• _Exercise aim_
All lines in the records below from the line with "Replacing a positive" through the line with "## Variant 5: positions 14, 25 and 33" are to be given again exactly, both ends included; the pictures are to be left out.

Material shown START

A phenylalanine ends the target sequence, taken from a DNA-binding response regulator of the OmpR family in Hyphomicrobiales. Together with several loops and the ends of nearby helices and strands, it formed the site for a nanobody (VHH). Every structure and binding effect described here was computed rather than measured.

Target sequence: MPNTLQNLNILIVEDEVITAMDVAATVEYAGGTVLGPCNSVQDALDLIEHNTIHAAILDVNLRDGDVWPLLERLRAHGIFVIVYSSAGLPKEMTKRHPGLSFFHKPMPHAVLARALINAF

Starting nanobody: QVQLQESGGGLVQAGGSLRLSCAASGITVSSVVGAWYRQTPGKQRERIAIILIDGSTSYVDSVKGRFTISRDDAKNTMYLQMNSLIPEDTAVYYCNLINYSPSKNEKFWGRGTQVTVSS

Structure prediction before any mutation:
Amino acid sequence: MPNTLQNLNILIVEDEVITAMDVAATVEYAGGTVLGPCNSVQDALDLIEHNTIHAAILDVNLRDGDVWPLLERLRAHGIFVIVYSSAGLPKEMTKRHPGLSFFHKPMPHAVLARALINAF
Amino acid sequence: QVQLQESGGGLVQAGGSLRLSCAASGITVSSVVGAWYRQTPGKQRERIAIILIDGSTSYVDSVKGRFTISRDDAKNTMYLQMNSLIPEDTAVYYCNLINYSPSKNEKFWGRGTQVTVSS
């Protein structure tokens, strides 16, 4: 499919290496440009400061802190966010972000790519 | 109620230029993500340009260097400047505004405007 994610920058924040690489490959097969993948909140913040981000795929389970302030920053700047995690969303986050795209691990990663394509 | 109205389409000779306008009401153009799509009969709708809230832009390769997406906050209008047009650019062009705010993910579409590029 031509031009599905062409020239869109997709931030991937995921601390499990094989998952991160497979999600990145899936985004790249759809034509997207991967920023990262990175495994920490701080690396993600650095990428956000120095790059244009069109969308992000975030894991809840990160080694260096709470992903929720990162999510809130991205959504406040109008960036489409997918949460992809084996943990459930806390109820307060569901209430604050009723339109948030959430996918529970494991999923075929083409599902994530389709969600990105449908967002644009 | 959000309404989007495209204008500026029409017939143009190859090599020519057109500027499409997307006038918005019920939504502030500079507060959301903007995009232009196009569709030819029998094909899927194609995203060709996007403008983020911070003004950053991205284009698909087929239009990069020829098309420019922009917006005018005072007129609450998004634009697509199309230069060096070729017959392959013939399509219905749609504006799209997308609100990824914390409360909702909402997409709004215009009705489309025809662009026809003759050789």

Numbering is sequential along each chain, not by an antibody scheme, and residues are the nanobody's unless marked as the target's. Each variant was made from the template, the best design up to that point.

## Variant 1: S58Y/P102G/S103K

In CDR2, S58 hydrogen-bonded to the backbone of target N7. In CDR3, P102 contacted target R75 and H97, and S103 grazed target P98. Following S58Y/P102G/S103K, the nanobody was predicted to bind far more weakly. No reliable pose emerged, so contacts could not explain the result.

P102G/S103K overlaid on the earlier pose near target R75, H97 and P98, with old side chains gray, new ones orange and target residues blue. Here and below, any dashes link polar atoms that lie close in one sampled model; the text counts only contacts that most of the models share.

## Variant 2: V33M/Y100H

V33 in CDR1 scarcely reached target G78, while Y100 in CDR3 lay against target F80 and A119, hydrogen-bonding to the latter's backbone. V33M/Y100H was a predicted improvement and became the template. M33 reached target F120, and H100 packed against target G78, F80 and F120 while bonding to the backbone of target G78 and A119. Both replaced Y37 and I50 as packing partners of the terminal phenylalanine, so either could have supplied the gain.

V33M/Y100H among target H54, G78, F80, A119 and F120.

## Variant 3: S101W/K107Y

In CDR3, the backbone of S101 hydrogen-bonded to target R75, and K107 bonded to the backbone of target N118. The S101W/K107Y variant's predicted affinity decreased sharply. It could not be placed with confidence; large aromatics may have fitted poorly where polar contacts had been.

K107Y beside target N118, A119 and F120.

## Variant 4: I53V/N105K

Material shown END
Material shown START

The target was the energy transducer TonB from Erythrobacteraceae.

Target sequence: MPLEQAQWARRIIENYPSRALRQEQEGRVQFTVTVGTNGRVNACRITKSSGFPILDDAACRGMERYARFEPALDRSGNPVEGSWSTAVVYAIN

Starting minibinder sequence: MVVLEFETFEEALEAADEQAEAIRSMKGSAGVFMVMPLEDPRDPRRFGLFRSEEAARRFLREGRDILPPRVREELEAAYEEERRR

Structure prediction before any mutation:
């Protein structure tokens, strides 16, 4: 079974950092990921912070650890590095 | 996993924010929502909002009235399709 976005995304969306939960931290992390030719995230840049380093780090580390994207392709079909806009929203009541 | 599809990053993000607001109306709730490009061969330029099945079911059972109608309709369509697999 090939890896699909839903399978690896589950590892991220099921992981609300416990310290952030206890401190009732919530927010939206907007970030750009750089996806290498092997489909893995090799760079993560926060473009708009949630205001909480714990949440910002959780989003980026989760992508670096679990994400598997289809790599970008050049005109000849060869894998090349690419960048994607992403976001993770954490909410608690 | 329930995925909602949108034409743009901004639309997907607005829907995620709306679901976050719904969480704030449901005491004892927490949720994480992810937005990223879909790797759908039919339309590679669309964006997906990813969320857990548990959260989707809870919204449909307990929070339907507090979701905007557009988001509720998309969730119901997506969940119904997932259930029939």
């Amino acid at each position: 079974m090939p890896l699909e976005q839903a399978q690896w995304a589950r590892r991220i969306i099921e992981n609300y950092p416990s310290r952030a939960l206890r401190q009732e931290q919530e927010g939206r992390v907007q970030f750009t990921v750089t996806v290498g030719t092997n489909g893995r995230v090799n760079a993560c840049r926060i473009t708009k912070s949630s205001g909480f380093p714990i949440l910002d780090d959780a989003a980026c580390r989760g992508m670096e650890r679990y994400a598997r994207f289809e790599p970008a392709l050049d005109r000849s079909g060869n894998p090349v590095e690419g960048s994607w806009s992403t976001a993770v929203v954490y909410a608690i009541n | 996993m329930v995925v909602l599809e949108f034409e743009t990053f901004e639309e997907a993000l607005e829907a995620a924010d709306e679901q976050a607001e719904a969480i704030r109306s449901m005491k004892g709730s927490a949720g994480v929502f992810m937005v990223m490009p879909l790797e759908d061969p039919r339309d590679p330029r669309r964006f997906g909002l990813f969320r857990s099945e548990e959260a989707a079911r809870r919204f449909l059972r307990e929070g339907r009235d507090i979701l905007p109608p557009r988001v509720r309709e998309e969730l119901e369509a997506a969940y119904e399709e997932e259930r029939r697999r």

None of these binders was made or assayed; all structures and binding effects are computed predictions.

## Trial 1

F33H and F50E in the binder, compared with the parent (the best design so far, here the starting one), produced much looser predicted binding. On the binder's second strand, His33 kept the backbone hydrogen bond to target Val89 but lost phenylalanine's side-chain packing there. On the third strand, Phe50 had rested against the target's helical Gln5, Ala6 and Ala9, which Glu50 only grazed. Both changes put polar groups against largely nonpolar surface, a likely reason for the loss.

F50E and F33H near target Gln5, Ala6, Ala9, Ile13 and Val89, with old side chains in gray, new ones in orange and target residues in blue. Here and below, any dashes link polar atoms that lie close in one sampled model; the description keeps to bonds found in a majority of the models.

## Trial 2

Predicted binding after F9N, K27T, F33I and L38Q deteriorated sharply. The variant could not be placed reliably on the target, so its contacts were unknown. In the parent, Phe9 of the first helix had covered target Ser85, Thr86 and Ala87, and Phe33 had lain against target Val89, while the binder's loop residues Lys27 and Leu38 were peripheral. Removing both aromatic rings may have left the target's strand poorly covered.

Material shown END
Material shown START

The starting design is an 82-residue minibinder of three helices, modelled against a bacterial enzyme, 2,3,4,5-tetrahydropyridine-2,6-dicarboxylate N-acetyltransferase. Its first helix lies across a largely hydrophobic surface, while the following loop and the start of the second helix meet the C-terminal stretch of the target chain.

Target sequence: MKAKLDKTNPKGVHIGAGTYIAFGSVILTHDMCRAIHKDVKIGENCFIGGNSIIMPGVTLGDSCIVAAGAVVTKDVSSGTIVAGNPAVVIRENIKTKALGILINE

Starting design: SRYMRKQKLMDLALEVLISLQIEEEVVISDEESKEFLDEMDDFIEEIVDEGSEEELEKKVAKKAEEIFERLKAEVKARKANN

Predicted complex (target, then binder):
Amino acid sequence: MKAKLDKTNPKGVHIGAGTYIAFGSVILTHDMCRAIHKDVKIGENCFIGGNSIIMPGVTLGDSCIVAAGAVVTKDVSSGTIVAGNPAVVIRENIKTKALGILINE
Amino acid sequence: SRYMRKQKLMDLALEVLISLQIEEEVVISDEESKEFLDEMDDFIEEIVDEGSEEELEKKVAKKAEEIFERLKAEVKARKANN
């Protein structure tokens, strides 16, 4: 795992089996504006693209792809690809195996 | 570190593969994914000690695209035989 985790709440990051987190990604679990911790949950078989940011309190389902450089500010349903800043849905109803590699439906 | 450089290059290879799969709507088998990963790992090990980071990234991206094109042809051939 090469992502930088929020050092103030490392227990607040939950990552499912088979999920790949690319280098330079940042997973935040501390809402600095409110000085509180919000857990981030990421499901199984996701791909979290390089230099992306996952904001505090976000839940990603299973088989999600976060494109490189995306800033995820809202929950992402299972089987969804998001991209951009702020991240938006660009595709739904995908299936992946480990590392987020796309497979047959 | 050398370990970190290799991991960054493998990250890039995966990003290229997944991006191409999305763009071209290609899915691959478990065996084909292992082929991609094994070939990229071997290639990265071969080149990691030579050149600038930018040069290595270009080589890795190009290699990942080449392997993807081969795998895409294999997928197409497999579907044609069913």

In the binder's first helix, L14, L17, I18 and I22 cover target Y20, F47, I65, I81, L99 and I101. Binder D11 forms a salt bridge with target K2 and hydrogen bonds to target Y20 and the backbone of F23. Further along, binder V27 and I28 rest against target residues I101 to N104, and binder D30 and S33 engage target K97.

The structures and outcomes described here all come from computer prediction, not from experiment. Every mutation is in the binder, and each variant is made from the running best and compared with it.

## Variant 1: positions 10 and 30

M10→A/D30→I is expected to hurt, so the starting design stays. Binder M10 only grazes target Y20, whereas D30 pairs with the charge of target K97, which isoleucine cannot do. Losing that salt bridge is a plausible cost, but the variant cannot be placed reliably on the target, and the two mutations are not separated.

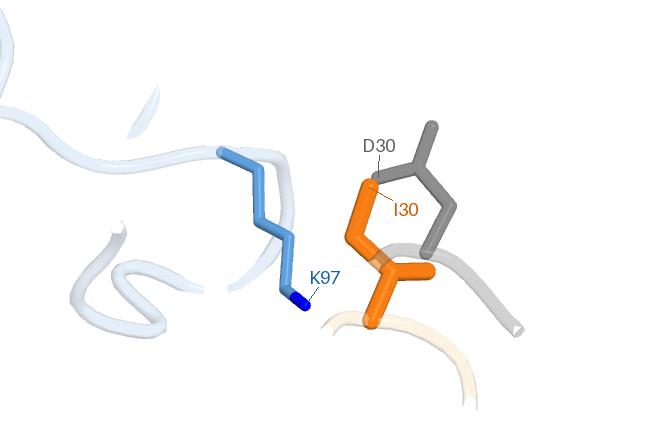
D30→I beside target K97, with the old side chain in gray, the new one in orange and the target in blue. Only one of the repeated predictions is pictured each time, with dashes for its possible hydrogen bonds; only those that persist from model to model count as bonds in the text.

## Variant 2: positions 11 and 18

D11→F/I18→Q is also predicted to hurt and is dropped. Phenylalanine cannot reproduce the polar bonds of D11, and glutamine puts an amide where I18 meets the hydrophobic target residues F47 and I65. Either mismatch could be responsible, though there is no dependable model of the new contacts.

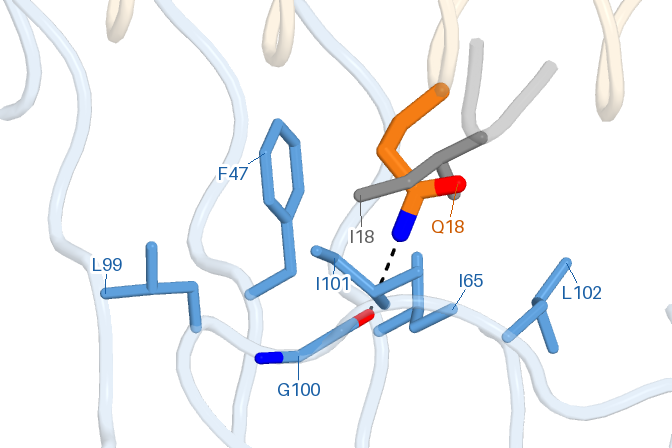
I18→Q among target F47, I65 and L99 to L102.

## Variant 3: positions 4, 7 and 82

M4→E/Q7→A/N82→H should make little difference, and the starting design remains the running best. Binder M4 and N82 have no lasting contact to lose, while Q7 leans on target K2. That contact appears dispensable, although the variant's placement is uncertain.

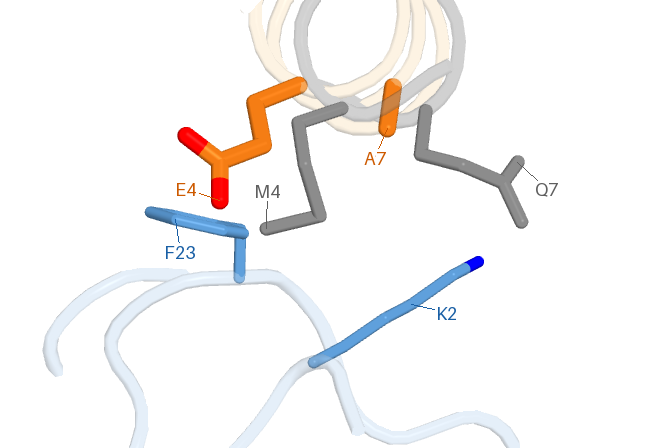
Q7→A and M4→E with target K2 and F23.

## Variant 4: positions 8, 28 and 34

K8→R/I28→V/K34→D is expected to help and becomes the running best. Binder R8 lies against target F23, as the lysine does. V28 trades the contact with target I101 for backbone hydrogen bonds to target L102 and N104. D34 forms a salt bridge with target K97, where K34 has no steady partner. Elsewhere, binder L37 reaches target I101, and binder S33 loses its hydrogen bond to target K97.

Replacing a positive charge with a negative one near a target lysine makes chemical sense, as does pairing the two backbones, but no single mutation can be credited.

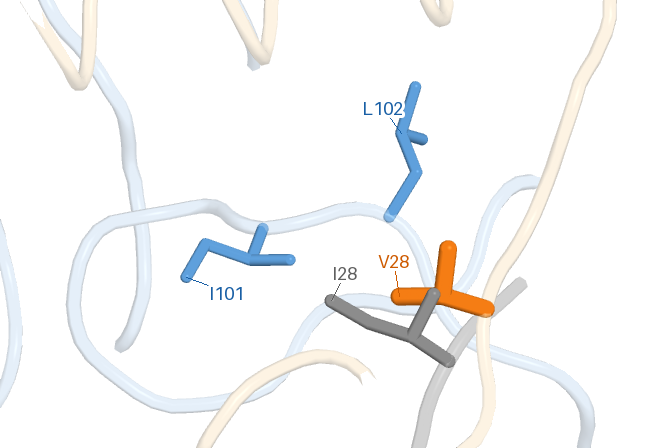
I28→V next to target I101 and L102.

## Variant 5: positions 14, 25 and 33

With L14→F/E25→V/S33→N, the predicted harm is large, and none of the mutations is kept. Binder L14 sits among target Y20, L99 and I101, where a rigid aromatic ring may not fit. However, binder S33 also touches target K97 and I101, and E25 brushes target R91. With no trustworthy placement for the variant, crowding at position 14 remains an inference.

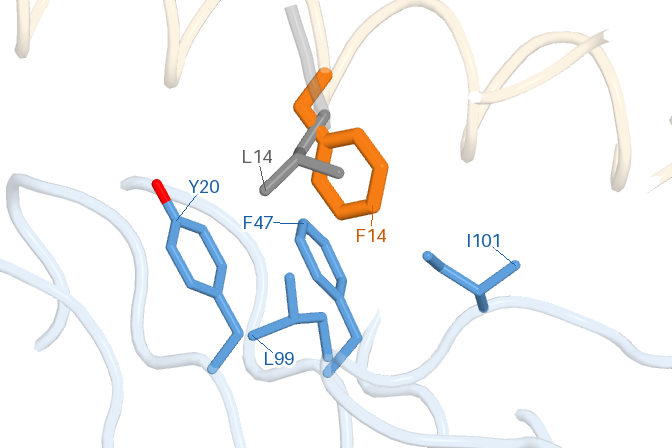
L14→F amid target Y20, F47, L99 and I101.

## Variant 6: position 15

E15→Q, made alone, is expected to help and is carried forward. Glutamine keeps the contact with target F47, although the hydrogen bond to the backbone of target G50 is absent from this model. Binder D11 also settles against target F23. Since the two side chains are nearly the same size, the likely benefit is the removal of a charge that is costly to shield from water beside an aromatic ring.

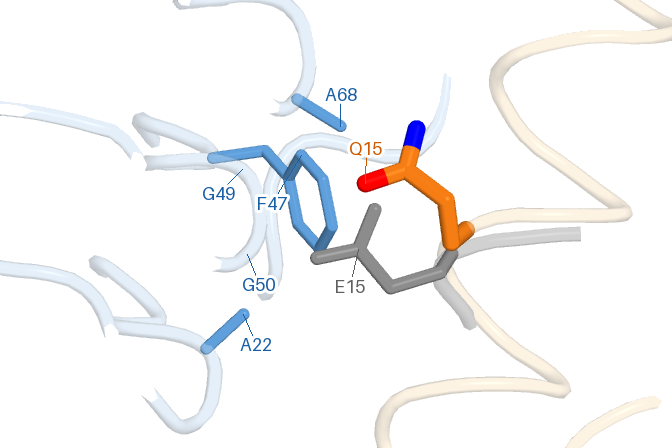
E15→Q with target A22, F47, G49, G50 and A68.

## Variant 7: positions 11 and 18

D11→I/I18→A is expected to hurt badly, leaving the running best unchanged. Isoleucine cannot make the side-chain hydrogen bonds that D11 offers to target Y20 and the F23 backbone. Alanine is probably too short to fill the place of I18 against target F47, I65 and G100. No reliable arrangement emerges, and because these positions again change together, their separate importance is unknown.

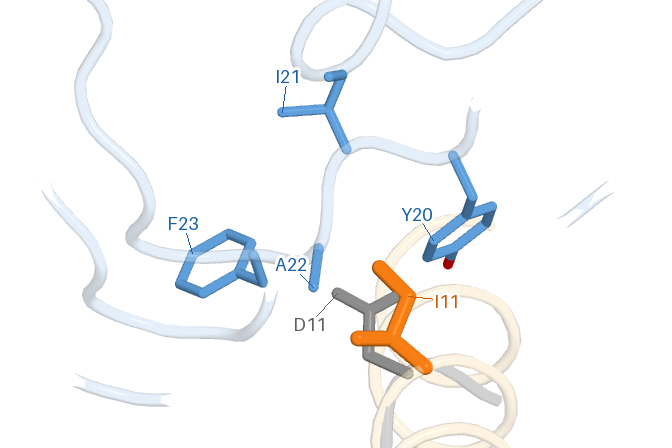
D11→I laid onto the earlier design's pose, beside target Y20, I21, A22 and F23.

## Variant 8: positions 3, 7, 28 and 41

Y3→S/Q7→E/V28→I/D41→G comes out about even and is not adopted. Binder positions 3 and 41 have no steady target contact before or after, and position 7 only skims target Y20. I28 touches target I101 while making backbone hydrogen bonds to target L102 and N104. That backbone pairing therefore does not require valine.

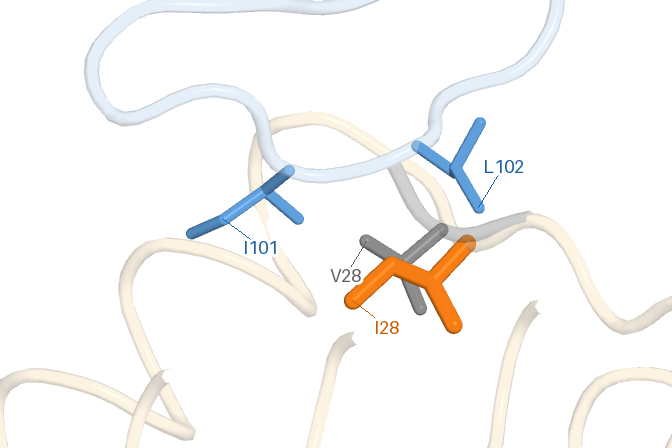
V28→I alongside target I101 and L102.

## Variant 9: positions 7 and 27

Material shown END

• _The completed task_
Replacing a positive charge with a negative one near a target lysine makes chemical sense, as does pairing the two backbones, but no single mutation can be credited.

I28→V next to target I101 and L102.

## Variant 5: positions 14, 25 and 33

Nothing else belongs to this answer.